Would you return every entry below exactly as written, without its images?

★ ★ ★ ★ ★ ★ ★

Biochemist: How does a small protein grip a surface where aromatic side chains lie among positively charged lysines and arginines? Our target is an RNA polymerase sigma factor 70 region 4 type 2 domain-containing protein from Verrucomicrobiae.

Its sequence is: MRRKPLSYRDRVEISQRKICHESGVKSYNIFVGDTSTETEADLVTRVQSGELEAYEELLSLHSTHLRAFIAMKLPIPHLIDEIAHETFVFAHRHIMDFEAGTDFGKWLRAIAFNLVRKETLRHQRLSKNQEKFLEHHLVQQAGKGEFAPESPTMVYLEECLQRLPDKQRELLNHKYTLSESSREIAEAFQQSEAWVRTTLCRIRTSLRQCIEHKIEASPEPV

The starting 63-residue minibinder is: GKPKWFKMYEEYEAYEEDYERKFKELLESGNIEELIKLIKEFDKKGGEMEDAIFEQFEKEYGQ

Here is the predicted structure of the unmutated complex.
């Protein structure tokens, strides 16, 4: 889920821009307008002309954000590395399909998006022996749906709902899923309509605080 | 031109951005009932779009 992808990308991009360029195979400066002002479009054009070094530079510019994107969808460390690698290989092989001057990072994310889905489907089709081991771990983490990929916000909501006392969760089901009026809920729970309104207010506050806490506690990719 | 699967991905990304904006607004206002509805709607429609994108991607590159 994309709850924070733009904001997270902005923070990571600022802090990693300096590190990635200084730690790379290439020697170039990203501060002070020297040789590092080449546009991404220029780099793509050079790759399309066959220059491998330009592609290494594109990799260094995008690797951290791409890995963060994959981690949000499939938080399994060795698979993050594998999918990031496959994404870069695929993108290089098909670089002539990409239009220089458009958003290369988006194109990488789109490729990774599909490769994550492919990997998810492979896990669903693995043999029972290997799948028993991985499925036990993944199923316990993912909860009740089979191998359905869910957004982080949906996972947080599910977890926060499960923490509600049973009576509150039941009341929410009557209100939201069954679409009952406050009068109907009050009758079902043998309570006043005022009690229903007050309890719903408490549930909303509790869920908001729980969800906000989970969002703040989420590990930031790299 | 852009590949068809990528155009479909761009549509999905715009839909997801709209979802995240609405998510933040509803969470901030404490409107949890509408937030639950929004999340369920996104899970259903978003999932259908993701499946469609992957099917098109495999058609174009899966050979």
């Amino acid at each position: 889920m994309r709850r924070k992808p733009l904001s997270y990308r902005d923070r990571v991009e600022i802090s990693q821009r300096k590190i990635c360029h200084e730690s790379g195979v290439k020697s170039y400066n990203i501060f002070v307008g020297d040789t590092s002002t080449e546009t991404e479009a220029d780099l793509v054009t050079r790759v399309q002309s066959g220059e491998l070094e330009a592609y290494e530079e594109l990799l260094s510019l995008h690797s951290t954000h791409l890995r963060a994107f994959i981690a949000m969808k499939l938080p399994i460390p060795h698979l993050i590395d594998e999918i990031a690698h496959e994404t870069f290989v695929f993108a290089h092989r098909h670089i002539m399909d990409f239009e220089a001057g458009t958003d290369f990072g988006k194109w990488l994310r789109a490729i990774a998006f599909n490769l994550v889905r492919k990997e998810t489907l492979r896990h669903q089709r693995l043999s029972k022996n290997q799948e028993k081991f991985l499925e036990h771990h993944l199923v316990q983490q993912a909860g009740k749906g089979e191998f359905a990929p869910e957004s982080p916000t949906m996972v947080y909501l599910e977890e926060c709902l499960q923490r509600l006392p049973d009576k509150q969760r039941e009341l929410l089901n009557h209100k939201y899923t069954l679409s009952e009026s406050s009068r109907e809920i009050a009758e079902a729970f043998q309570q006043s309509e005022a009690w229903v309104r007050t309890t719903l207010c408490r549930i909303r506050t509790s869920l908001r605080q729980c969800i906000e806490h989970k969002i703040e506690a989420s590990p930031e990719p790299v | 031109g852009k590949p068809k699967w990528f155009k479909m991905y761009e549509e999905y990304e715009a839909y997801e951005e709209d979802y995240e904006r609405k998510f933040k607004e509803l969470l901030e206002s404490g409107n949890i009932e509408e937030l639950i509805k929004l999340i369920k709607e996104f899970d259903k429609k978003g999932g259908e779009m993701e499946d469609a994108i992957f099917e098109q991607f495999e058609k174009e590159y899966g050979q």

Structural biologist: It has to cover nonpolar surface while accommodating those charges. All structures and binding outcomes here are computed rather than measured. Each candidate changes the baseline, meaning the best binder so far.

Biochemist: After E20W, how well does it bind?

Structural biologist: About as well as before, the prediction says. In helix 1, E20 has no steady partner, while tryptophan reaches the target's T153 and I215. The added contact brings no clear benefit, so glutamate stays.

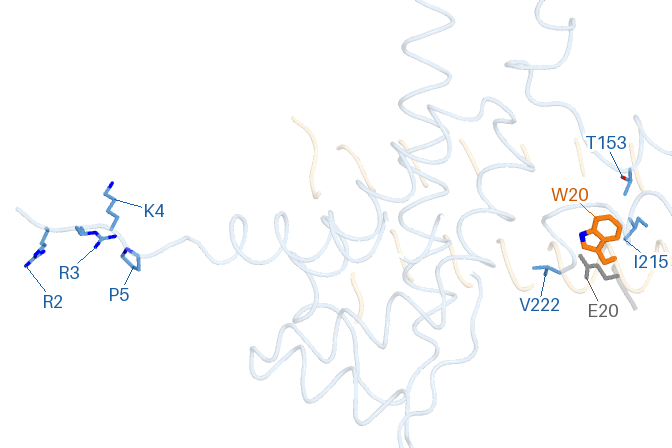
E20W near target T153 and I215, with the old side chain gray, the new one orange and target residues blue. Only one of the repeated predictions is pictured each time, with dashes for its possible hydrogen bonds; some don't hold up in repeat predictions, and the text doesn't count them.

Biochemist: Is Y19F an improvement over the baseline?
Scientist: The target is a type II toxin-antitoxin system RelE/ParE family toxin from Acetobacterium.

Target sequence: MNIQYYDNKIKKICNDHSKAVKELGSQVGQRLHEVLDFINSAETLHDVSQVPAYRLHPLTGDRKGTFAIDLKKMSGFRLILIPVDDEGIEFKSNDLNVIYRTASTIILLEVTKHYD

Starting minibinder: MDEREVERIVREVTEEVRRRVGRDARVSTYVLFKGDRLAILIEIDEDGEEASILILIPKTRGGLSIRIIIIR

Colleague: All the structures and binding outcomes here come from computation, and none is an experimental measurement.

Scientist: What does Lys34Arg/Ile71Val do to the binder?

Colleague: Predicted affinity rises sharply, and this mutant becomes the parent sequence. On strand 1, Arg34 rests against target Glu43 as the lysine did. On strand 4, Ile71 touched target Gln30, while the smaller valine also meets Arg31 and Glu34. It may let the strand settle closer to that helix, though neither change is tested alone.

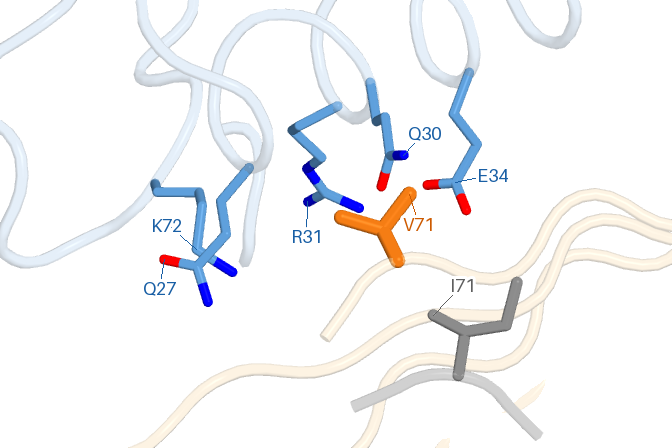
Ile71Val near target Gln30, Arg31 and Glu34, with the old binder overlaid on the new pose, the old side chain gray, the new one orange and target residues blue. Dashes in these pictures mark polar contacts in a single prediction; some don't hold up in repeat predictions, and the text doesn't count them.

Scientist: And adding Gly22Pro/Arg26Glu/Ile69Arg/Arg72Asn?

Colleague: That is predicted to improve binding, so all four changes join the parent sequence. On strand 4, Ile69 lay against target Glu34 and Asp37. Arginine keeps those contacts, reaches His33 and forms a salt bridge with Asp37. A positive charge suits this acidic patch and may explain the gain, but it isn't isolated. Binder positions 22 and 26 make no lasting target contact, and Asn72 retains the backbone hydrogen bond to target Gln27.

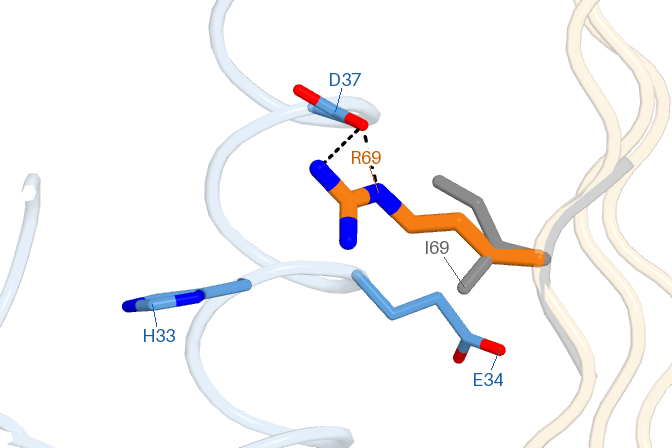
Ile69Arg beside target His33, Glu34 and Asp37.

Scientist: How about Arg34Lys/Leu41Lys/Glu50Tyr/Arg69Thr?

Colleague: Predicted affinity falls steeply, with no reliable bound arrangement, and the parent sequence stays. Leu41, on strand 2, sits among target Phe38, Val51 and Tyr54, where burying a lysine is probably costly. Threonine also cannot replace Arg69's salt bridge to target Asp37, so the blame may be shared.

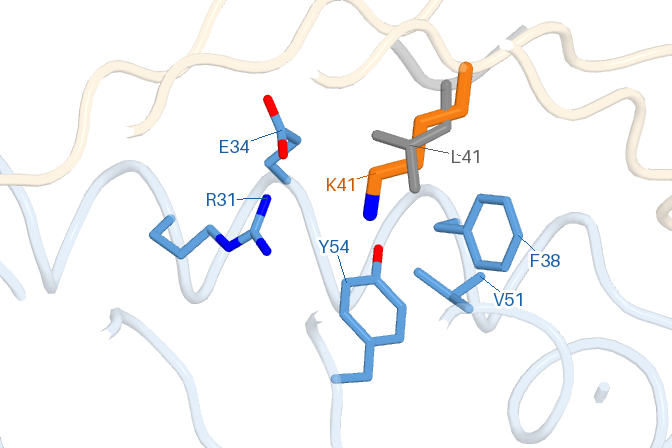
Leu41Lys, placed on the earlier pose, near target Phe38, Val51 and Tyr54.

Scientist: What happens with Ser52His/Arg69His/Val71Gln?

★ ★ ★ ★ ★ ★ ★

§ TASK RESPONSE
Biochemist: How does a small protein grip a surface where aromatic side chains lie among positively charged lysines and arginines? Our target is an RNA polymerase sigma factor 70 region 4 type 2 domain-containing protein from Verrucomicrobiae.

Its sequence is: MRRKPLSYRDRVEISQRKICHESGVKSYNIFVGDTSTETEADLVTRVQSGELEAYEELLSLHSTHLRAFIAMKLPIPHLIDEIAHETFVFAHRHIMDFEAGTDFGKWLRAIAFNLVRKETLRHQRLSKNQEKFLEHHLVQQAGKGEFAPESPTMVYLEECLQRLPDKQRELLNHKYTLSESSREIAEAFQQSEAWVRTTLCRIRTSLRQCIEHKIEASPEPV

The starting 63-residue minibinder is: GKPKWFKMYEEYEAYEEDYERKFKELLESGNIEELIKLIKEFDKKGGEMEDAIFEQFEKEYGQ

Here is the predicted structure of the unmutated complex.
């Protein structure tokens, strides 16, 4: 889920821009307008002309954000590395399909998006022996749906709902899923309509605080 | 031109951005009932779009 992808990308991009360029195979400066002002479009054009070094530079510019994107969808460390690698290989092989001057990072994310889905489907089709081991771990983490990929916000909501006392969760089901009026809920729970309104207010506050806490506690990719 | 699967991905990304904006607004206002509805709607429609994108991607590159 994309709850924070733009904001997270902005923070990571600022802090990693300096590190990635200084730690790379290439020697170039990203501060002070020297040789590092080449546009991404220029780099793509050079790759399309066959220059491998330009592609290494594109990799260094995008690797951290791409890995963060994959981690949000499939938080399994060795698979993050594998999918990031496959994404870069695929993108290089098909670089002539990409239009220089458009958003290369988006194109990488789109490729990774599909490769994550492919990997998810492979896990669903693995043999029972290997799948028993991985499925036990993944199923316990993912909860009740089979191998359905869910957004982080949906996972947080599910977890926060499960923490509600049973009576509150039941009341929410009557209100939201069954679409009952406050009068109907009050009758079902043998309570006043005022009690229903007050309890719903408490549930909303509790869920908001729980969800906000989970969002703040989420590990930031790299 | 852009590949068809990528155009479909761009549509999905715009839909997801709209979802995240609405998510933040509803969470901030404490409107949890509408937030639950929004999340369920996104899970259903978003999932259908993701499946469609992957099917098109495999058609174009899966050979």
């Amino acid at each position: 889920m994309r709850r924070k992808p733009l904001s997270y990308r902005d923070r990571v991009e600022i802090s990693q821009r300096k590190i990635c360029h200084e730690s790379g195979v290439k020697s170039y400066n990203i501060f002070v307008g020297d040789t590092s002002t080449e546009t991404e479009a220029d780099l793509v054009t050079r790759v399309q002309s066959g220059e491998l070094e330009a592609y290494e530079e594109l990799l260094s510019l995008h690797s951290t954000h791409l890995r963060a994107f994959i981690a949000m969808k499939l938080p399994i460390p060795h698979l993050i590395d594998e999918i990031a690698h496959e994404t870069f290989v695929f993108a290089h092989r098909h670089i002539m399909d990409f239009e220089a001057g458009t958003d290369f990072g988006k194109w990488l994310r789109a490729i990774a998006f599909n490769l994550v889905r492919k990997e998810t489907l492979r896990h669903q089709r693995l043999s029972k022996n290997q799948e028993k081991f991985l499925e036990h771990h993944l199923v316990q983490q993912a909860g009740k749906g089979e191998f359905a990929p869910e957004s982080p916000t949906m996972v947080y909501l599910e977890e926060c709902l499960q923490r509600l006392p049973d009576k509150q969760r039941e009341l929410l089901n009557h209100k939201y899923t069954l679409s009952e009026s406050s009068r109907e809920i009050a009758e079902a729970f043998q309570q006043s309509e005022a009690w229903v309104r007050t309890t719903l207010c408490r549930i909303r506050t509790s869920l908001r605080q729980c969800i906000e806490h989970k969002i703040e506690a989420s590990p930031e990719p790299v | 031109g852009k590949p068809k699967w990528f155009k479909m991905y761009e549509e999905y990304e715009a839909y997801e951005e709209d979802y995240e904006r609405k998510f933040k607004e509803l969470l901030e206002s404490g409107n949890i009932e509408e937030l639950i509805k929004l999340i369920k709607e996104f899970d259903k429609k978003g999932g259908e779009m993701e499946d469609a994108i992957f099917e098109q991607f495999e058609k174009e590159y899966g050979q």

Structural biologist: It has to cover nonpolar surface while accommodating those charges. All structures and binding outcomes here are computed rather than measured. Each candidate changes the baseline, meaning the best binder so far.

Biochemist: After E20W, how well does it bind?

Structural biologist: About as well as before, the prediction says. In helix 1, E20 has no steady partner, while tryptophan reaches the target's T153 and I215. The added contact brings no clear benefit, so glutamate stays.

E20W near target T153 and I215, with the old side chain gray, the new one orange and target residues blue. Only one of the repeated predictions is pictured each time, with dashes for its possible hydrogen bonds; some don't hold up in repeat predictions, and the text doesn't count them.

Biochemist: Is Y19F an improvement over the baseline?
Scientist: The target is a type II toxin-antitoxin system RelE/ParE family toxin from Acetobacterium.

Target sequence: MNIQYYDNKIKKICNDHSKAVKELGSQVGQRLHEVLDFINSAETLHDVSQVPAYRLHPLTGDRKGTFAIDLKKMSGFRLILIPVDDEGIEFKSNDLNVIYRTASTIILLEVTKHYD

Starting minibinder: MDEREVERIVREVTEEVRRRVGRDARVSTYVLFKGDRLAILIEIDEDGEEASILILIPKTRGGLSIRIIIIR

Colleague: All the structures and binding outcomes here come from computation, and none is an experimental measurement.

Scientist: What does Lys34Arg/Ile71Val do to the binder?

Colleague: Predicted affinity rises sharply, and this mutant becomes the parent sequence. On strand 1, Arg34 rests against target Glu43 as the lysine did. On strand 4, Ile71 touched target Gln30, while the smaller valine also meets Arg31 and Glu34. It may let the strand settle closer to that helix, though neither change is tested alone.

Ile71Val near target Gln30, Arg31 and Glu34, with the old binder overlaid on the new pose, the old side chain gray, the new one orange and target residues blue. Dashes in these pictures mark polar contacts in a single prediction; some don't hold up in repeat predictions, and the text doesn't count them.

Scientist: And adding Gly22Pro/Arg26Glu/Ile69Arg/Arg72Asn?

Colleague: That is predicted to improve binding, so all four changes join the parent sequence. On strand 4, Ile69 lay against target Glu34 and Asp37. Arginine keeps those contacts, reaches His33 and forms a salt bridge with Asp37. A positive charge suits this acidic patch and may explain the gain, but it isn't isolated. Binder positions 22 and 26 make no lasting target contact, and Asn72 retains the backbone hydrogen bond to target Gln27.

Ile69Arg beside target His33, Glu34 and Asp37.

Scientist: How about Arg34Lys/Leu41Lys/Glu50Tyr/Arg69Thr?

Colleague: Predicted affinity falls steeply, with no reliable bound arrangement, and the parent sequence stays. Leu41, on strand 2, sits among target Phe38, Val51 and Tyr54, where burying a lysine is probably costly. Threonine also cannot replace Arg69's salt bridge to target Asp37, so the blame may be shared.

Leu41Lys, placed on the earlier pose, near target Phe38, Val51 and Tyr54.

Scientist: What happens with Ser52His/Arg69His/Val71Gln?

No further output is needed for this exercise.